= Beginning of Section =
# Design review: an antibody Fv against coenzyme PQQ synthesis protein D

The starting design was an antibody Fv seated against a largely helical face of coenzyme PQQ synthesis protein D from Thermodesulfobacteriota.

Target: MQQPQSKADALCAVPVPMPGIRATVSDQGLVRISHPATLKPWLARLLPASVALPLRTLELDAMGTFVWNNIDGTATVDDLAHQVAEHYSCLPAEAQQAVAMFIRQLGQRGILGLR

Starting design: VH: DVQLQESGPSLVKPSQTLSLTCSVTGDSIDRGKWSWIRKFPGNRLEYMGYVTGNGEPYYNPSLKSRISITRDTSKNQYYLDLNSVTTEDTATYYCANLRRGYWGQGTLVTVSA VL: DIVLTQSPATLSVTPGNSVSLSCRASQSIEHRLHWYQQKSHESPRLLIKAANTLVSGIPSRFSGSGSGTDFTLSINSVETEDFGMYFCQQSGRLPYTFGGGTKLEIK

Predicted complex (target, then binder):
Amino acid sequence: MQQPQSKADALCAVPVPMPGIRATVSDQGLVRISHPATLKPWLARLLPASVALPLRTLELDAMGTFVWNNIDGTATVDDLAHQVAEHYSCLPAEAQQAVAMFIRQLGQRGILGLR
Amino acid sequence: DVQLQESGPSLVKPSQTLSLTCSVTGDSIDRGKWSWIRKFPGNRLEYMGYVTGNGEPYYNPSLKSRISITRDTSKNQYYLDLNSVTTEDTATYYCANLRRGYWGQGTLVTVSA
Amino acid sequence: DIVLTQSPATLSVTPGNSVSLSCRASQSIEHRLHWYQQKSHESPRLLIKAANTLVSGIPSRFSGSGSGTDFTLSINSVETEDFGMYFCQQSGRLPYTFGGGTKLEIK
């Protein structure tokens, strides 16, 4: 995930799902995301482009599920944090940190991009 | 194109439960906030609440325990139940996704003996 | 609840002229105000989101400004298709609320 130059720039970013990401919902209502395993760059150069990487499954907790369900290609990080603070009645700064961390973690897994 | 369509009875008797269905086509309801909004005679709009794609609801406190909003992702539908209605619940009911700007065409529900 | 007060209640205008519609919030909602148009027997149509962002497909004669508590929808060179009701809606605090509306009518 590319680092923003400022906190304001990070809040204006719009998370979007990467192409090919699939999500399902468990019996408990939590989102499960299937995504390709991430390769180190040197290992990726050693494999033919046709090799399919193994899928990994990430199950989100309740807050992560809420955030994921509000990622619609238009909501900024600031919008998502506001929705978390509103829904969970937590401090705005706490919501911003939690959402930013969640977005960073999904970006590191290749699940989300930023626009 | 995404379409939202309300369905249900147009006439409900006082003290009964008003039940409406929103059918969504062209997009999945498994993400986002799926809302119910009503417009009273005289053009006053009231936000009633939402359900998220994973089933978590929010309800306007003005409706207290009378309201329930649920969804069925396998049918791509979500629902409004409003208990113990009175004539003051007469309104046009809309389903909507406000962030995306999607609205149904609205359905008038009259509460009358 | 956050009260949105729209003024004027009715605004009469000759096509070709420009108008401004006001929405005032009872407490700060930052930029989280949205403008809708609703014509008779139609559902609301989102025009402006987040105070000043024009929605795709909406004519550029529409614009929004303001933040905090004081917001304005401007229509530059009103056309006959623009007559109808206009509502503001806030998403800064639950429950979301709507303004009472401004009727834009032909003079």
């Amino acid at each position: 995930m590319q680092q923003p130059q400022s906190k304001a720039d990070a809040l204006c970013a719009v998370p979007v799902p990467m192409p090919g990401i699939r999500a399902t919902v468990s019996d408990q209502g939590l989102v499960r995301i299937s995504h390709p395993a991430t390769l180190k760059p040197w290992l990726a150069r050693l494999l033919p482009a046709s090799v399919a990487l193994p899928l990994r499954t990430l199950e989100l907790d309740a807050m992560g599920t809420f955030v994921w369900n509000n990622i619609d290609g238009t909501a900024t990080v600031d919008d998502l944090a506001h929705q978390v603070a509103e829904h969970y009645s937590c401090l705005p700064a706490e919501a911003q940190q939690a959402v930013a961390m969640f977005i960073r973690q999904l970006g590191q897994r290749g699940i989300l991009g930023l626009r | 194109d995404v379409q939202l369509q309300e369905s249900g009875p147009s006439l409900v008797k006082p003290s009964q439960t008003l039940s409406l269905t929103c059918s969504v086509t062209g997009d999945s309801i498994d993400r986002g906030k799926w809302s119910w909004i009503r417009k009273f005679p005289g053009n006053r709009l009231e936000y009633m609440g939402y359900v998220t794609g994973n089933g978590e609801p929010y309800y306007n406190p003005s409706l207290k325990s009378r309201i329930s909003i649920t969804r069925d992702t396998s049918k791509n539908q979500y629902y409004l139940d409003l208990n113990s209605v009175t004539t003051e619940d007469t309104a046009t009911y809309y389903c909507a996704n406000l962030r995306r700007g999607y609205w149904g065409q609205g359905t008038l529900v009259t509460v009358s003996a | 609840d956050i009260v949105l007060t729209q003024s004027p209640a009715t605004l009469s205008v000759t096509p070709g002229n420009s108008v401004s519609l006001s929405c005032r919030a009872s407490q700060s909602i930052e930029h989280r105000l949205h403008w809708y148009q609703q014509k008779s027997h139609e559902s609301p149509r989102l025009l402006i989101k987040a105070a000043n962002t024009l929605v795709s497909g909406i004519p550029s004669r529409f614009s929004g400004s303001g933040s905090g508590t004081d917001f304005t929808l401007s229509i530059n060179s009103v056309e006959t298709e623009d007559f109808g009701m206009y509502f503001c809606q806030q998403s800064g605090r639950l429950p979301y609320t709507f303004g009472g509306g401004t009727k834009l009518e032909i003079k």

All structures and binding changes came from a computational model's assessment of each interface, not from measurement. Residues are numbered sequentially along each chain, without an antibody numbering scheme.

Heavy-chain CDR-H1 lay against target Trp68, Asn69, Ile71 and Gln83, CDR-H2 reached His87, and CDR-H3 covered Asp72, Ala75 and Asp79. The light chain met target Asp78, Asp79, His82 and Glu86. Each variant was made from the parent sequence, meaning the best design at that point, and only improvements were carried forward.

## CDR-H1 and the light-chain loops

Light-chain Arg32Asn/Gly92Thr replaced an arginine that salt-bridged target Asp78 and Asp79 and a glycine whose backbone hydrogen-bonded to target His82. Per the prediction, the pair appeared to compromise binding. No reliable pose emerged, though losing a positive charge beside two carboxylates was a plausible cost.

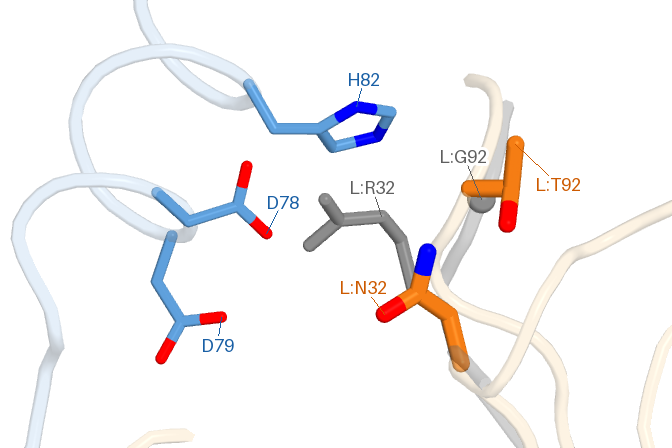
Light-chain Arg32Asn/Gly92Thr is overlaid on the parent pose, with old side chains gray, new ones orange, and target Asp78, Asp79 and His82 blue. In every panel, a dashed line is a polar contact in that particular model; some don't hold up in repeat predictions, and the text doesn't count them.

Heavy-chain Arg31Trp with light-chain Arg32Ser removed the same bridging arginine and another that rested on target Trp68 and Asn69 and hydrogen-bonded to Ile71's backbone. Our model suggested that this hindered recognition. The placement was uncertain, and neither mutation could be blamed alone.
= End of Section =
Of the lines above, copy each that contains "MQQPQSKADALCAVPVPMPGIRATVSDQGLVRISHPATLKPWLARLLPASVALPLRTLELDAMGTFVWNNIDGTATVDDLAHQVAEHYSCLPAEAQQAVAMFIRQLGQRGILGLR".

- _Response for this exercise_:
Target: MQQPQSKADALCAVPVPMPGIRATVSDQGLVRISHPATLKPWLARLLPASVALPLRTLELDAMGTFVWNNIDGTATVDDLAHQVAEHYSCLPAEAQQAVAMFIRQLGQRGILGLR
Amino acid sequence: MQQPQSKADALCAVPVPMPGIRATVSDQGLVRISHPATLKPWLARLLPASVALPLRTLELDAMGTFVWNNIDGTATVDDLAHQVAEHYSCLPAEAQQAVAMFIRQLGQRGILGLR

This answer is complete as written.